Number one, you're going to increase the production of red blood cells through the production of erythropoietin. What's that? It's EPO. It's a hormone that stimulates the production of red blood cells. Also, those red blood cells are responsible for transporting oxygen from your lungs to your muscles and an increase in their production can enhance your ability to utilize oxygen.
You're also going to increase your concentration of capillaries. Capillaries are your blood vessels that are the smallest ones in the body and are responsible for delivering oxygen and nutrients to your muscles. An increased concentration of capillaries allows you to better deliver oxygen to your muscles during exercise, which will increase your endurance capacity.
Now how can you properly adjust when going to altitude?
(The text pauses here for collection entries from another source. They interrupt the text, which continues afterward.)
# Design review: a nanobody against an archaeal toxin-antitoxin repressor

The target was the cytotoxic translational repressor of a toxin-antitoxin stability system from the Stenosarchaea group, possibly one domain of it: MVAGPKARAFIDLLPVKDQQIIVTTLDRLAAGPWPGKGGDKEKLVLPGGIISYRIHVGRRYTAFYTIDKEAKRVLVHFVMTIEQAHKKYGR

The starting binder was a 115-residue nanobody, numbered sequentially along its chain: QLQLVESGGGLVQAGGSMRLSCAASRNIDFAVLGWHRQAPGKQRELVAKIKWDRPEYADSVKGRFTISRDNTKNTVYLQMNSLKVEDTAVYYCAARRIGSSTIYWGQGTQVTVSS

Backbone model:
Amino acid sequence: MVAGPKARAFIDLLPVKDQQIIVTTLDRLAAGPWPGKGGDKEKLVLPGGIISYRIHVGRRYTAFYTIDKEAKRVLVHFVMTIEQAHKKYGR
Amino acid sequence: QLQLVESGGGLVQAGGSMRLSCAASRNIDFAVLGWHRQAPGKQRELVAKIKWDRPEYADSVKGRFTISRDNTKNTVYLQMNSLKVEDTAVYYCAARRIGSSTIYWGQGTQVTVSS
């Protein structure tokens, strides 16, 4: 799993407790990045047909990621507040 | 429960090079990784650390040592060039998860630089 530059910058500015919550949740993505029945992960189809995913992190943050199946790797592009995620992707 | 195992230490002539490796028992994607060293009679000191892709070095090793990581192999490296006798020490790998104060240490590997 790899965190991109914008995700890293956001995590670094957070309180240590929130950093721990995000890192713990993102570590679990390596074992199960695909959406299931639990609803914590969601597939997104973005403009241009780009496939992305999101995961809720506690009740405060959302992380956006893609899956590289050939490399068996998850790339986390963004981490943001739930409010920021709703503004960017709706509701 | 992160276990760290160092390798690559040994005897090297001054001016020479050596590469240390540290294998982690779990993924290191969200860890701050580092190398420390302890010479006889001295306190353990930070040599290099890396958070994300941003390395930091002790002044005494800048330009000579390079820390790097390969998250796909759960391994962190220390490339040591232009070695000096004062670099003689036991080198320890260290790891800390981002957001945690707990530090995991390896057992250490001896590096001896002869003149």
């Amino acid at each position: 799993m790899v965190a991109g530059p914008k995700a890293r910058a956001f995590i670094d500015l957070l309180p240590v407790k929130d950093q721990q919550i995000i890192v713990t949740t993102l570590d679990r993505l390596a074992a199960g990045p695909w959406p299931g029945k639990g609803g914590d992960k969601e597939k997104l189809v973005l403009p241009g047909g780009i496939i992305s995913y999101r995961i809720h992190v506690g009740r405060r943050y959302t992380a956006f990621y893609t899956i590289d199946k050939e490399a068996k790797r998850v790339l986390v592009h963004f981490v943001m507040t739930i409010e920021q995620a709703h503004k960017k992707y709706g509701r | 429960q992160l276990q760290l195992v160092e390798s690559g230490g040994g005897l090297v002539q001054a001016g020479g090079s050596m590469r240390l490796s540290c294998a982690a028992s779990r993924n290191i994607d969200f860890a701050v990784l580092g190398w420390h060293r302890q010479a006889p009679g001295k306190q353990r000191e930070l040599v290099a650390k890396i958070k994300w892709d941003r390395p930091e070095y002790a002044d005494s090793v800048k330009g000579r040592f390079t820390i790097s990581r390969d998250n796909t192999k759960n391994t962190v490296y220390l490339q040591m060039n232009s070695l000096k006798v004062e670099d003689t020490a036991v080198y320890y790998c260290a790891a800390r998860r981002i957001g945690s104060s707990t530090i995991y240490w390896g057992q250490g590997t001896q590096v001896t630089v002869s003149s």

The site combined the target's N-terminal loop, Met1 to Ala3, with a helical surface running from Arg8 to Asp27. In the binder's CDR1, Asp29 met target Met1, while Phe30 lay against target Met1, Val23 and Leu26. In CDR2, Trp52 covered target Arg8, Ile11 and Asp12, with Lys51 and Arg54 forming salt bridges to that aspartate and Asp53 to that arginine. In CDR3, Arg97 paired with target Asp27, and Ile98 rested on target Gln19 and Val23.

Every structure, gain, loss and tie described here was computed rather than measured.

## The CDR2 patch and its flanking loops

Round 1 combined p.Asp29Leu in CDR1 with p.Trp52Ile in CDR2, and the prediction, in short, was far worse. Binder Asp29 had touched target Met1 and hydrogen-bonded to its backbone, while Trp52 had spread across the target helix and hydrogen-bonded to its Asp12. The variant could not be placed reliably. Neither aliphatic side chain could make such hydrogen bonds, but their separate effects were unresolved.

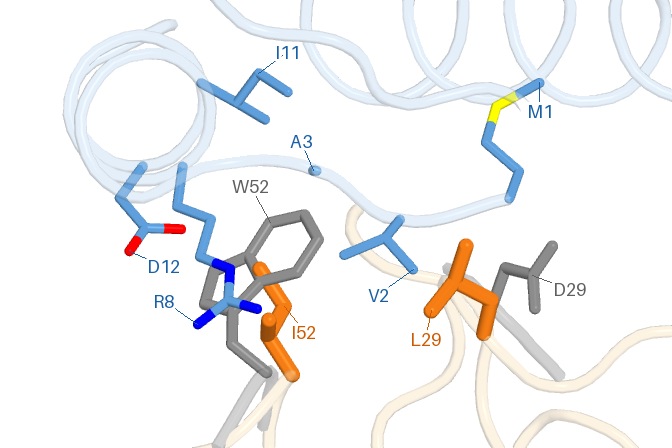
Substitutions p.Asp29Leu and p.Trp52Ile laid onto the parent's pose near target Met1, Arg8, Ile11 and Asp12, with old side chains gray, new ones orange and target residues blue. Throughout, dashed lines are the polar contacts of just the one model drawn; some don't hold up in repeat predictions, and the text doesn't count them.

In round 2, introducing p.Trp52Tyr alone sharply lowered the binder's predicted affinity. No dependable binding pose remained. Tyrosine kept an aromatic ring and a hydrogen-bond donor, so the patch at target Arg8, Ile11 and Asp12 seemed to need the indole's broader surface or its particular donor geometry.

Number one, adjust your expectations, both on pace and output. Remember that 2% decrease V02 max for every 1,000 feet. So extra rest and recovery is advised during these first few days at altitude as your body initially adjusts. Another adaptation strategy that you could do before you go to altitude is heat training. Heat training ideally is in a dry sauna but 20-to-30-minute sessions in a sauna, seven to ten sessions, say the last two weeks before you go to altitude. Some of the adaptation benefits you get from a sauna work is the increase in blood plasma volume and reduced cardiovascular and thermoregulatory strain. At a cellular level, heat exposure increases heat shock protein, which is a protective mechanism. So, these heat shock proteins influence the activity of hypoxia inducible factor, which triggers the formation of new red blood cells in capillary networks. And this is going to carry extra oxygen throughout the body. So, heat is not an exact mechanism,
but it's similar to altitude training. So, it can be a good precursor when you're going to altitude to train.
Another good strategy to get you ready to go to altitude in training would be higher intensity interval sessions, long interval sessions at sub-threshold to threshold pace, and increasing your oxygen carrying capacity through quality training can also be beneficial when you have to go to altitude.
I hope those tips help you out and get you ready for your next altitude race. Giddy up!